This story was originally covered by PRI’s Here and Now. For more, listen to the audio above.
It’s a busy summer for Grace Potter and the Nocturnals — the band is booked at seven festivals this summer, including Chicago’s Lollapalooza, and Vermont’s Grand Point North Festival, for which they are headlining.
The 28-year-old singer and musician who fronts the band, Grace Potter, lives with her parents, and counts them as a major artistic influence. She describes a creative, hardworking childhood in which, “if we wanted to watch a movie, we were required to be painting something, doing something at all times, even when sitting in front of, you know, ‘Ghostbusters’ or ‘Willow.'”
While she has access to the glamorous life of a rock star, continuing to live with her parents keeps Potter grounded. She explains, “No amount of fancy hanging out on the Sunset strip and partying until 5 am is going to change who I am, because I always come back to my family.”
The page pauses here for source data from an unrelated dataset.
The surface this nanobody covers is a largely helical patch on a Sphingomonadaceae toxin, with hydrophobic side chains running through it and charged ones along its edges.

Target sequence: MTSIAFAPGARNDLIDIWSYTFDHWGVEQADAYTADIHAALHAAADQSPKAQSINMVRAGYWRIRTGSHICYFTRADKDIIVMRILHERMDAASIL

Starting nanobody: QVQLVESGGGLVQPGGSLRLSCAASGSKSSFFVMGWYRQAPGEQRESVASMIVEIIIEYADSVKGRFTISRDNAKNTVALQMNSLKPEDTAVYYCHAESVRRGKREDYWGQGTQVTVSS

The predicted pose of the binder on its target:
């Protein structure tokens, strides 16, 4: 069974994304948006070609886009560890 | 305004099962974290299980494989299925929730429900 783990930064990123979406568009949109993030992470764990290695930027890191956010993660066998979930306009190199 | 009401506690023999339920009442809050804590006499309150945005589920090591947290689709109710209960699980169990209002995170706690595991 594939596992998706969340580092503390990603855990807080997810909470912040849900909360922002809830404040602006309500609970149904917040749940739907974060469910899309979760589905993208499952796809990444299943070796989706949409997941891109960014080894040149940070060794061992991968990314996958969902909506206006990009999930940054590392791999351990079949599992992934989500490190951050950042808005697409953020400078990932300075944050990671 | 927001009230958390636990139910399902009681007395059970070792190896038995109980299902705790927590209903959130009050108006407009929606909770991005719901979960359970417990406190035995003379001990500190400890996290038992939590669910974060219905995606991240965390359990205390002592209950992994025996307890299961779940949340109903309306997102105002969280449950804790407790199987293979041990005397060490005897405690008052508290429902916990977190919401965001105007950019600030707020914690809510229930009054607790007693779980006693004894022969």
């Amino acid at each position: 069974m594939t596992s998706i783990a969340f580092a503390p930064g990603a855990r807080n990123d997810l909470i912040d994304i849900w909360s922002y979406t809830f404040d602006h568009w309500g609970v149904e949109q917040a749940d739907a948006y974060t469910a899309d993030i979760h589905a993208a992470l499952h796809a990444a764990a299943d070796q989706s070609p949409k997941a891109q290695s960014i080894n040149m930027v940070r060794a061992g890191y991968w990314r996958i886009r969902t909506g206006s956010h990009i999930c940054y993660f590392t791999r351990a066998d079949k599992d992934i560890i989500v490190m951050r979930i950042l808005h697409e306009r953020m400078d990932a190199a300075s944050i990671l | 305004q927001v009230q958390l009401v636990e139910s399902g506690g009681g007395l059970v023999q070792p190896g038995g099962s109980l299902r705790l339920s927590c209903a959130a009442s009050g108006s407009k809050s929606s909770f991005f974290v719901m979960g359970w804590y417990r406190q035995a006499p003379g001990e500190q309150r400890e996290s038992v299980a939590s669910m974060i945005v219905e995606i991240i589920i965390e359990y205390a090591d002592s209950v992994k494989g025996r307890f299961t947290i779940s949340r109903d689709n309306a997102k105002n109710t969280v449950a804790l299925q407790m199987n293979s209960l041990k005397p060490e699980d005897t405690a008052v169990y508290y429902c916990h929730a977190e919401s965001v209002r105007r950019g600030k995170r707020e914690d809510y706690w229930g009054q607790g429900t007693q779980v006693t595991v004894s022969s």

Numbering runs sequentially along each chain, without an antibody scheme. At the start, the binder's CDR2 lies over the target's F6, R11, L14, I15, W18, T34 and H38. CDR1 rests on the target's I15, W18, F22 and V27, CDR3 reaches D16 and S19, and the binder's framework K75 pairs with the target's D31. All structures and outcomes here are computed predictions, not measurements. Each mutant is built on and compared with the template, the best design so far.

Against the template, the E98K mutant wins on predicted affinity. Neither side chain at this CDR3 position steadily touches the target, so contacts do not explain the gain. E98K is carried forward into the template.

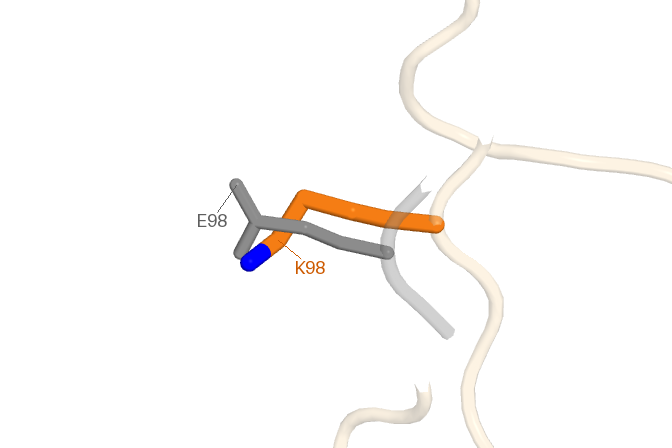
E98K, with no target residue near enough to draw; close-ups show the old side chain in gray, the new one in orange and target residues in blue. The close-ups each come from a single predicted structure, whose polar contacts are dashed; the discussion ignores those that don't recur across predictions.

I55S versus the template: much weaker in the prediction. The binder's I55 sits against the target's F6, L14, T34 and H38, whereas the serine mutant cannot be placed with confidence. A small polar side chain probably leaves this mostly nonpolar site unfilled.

A do-it-yourself philosophy, which the musician sees as intrinsic to her home state of Vermont, has also influenced her music. She says Vermont is in every one of the band’s songs, and cites “Things I Never Needed” as an example of its presence in the music. She says the song “brings about that kind of sense of not actually needing the things that surround you that you think define you — if you strip that all away, you’re still you at the core.”